J'attaque l'analyse logique et grammaticale encadré par les deux petits roberts de Sonia (noms communs et noms propres… heuu vous pensiez à quoi ?). Frédéric Dard dynamite la langue française comme un certain Rabelais. La collection San-Antonio représente la méthode Assimil ultime de l'argot. Historiquement, l'argot permettait aux malandrins et brigands de communiquer secrètement en un temps ou le portable jetable n'existait pas !! (Le Deblocnot : un puits de culture). L'astuce de l'écrivain consiste à les saupoudrer dans le flot des phrases en langage humain de base, de façon à nous faciliter la transposition en mots usuels. Question figures de style, voilà le tsunami : les métaphores de quelques mots à une page. Parfois longuettes mais d'une imagination folle. Les noms des personnages regorgent de calembours rigolos ou vaseux. Le récit butine de la blague carambar à la vanne de collégien en passant par la diatribe philosophique maltraitée. Comme Ferré, Frédéric Dard (ils se connaissaient) honnit la prose qui rampe vers le rince-doigt.

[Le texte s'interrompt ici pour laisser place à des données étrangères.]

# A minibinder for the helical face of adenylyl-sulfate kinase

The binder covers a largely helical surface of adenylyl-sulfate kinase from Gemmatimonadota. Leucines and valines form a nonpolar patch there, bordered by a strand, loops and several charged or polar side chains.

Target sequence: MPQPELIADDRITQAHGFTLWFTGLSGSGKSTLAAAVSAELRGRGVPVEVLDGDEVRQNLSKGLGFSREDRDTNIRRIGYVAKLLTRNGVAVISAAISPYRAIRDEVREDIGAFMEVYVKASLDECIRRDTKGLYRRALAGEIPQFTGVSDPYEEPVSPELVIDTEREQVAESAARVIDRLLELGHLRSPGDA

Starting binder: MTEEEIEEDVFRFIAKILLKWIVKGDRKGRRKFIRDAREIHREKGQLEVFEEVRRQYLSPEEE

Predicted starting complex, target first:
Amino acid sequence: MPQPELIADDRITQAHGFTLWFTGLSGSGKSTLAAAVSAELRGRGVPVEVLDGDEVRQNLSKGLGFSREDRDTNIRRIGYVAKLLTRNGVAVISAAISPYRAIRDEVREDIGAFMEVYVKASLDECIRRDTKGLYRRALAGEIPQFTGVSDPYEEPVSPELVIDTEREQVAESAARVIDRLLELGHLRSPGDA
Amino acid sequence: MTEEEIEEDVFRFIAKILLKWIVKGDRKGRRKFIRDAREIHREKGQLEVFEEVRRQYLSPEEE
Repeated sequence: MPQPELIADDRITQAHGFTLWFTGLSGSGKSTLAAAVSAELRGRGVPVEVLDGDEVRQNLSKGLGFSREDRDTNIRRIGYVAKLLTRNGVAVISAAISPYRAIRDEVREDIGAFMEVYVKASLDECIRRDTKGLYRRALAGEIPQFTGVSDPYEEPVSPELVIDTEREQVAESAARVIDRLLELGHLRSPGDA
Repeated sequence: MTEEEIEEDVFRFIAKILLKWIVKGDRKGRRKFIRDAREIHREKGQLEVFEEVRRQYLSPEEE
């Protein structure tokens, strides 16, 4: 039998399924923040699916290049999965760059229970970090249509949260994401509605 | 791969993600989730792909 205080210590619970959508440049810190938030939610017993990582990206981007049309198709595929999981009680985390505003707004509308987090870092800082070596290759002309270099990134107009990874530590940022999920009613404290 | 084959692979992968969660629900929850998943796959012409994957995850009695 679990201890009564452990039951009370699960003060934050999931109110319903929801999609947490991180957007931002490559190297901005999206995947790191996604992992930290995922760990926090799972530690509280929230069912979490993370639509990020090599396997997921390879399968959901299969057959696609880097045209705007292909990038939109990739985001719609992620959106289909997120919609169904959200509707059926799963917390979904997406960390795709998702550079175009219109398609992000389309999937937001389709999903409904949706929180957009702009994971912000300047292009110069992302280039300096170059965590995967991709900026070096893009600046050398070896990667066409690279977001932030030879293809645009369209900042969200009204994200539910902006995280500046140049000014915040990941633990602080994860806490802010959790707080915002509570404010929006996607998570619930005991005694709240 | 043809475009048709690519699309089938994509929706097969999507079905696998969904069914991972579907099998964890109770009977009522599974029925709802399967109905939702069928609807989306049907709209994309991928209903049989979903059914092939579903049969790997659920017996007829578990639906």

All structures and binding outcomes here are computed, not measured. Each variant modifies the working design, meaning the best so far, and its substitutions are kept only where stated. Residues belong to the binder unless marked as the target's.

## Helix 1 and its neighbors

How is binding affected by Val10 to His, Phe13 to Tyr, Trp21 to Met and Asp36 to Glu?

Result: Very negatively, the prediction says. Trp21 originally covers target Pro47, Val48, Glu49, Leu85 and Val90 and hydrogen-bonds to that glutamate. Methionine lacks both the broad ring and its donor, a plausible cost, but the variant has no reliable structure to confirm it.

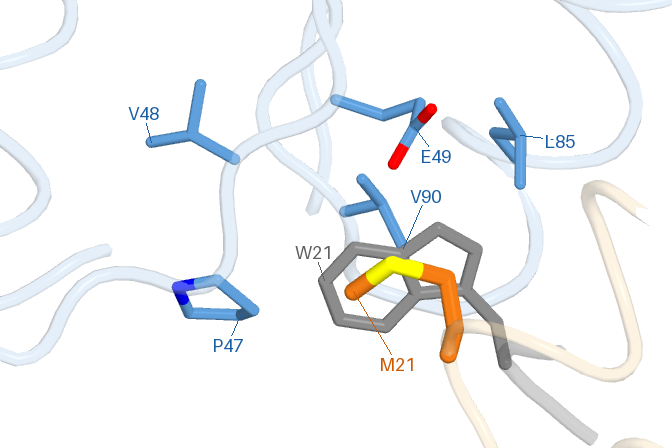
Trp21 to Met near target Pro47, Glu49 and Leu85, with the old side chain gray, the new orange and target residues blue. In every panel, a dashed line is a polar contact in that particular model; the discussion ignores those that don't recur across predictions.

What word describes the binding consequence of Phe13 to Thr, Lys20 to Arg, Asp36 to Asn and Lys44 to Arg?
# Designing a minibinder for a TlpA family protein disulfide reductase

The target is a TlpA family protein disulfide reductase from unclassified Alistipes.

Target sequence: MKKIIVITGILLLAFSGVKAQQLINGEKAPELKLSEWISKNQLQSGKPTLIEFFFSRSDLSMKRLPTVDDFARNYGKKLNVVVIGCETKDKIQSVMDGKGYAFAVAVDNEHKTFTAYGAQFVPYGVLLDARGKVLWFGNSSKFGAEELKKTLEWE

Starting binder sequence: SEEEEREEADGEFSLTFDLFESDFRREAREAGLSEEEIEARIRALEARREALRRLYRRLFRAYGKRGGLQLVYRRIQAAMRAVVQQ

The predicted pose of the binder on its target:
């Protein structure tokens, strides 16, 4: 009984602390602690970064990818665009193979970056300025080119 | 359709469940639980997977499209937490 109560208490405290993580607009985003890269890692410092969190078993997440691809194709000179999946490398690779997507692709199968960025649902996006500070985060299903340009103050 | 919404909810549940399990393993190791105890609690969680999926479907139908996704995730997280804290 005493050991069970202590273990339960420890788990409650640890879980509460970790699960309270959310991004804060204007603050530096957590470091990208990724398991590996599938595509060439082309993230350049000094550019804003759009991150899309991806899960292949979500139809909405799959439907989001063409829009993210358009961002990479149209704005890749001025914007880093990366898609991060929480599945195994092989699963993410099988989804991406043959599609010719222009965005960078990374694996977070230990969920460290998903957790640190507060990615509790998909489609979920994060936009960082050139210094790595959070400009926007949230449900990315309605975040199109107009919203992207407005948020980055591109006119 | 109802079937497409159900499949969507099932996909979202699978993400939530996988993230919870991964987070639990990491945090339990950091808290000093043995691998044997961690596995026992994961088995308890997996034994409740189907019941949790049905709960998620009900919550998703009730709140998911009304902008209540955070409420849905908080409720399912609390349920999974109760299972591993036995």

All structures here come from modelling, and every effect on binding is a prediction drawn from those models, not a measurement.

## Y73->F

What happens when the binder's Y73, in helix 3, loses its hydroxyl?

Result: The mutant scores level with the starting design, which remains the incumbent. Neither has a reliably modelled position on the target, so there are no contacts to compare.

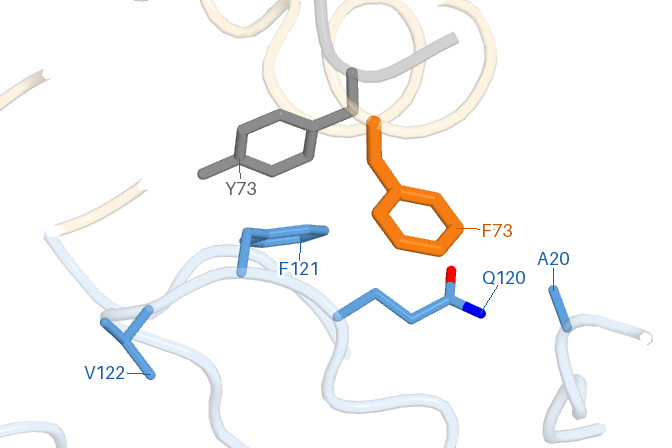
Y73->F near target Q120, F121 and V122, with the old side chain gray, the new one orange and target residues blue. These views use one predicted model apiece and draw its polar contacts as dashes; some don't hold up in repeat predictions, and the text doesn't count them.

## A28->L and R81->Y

Dernier détail, les péripéties prennent la forme d'un récit sous la plume du commissaire himself. De fait, toutes les répliques sont suivies d'une apposition comme "ajoutais-je", "précisais-je", ou encore "demandé-je" : un artifice et même une faute d'accord volontaire qui exige un accent pour satisfaire la liaison. On ne trouve cette formulation que chez S.A. pour épicer les dialogues et faire précieux…
On pourra détester ce style parfois grivois, on adorera ou, le plus souvent, on lira une de ces histoires sans queue ni tête mais avec beaucoup de tétons. 175 volumes à la suite peuvent saouler la tête par les redites à l'instar de l'écoute en continue des 555 sonates de Scarlatti pour lorgner vers mes chroniques habituelles. Une dizaine, c'est cool, mais plus, on coule dans la pioncette…
Une seconde lecture avec le titre "Tout le plaisir est pour moi" : S.A. a une nuit pour prouver qu'un gars devant être raccourci à l'aube est innocent. Problème le condamné s'accroche à sa culpabilité… Bizarre et toujours rigolo.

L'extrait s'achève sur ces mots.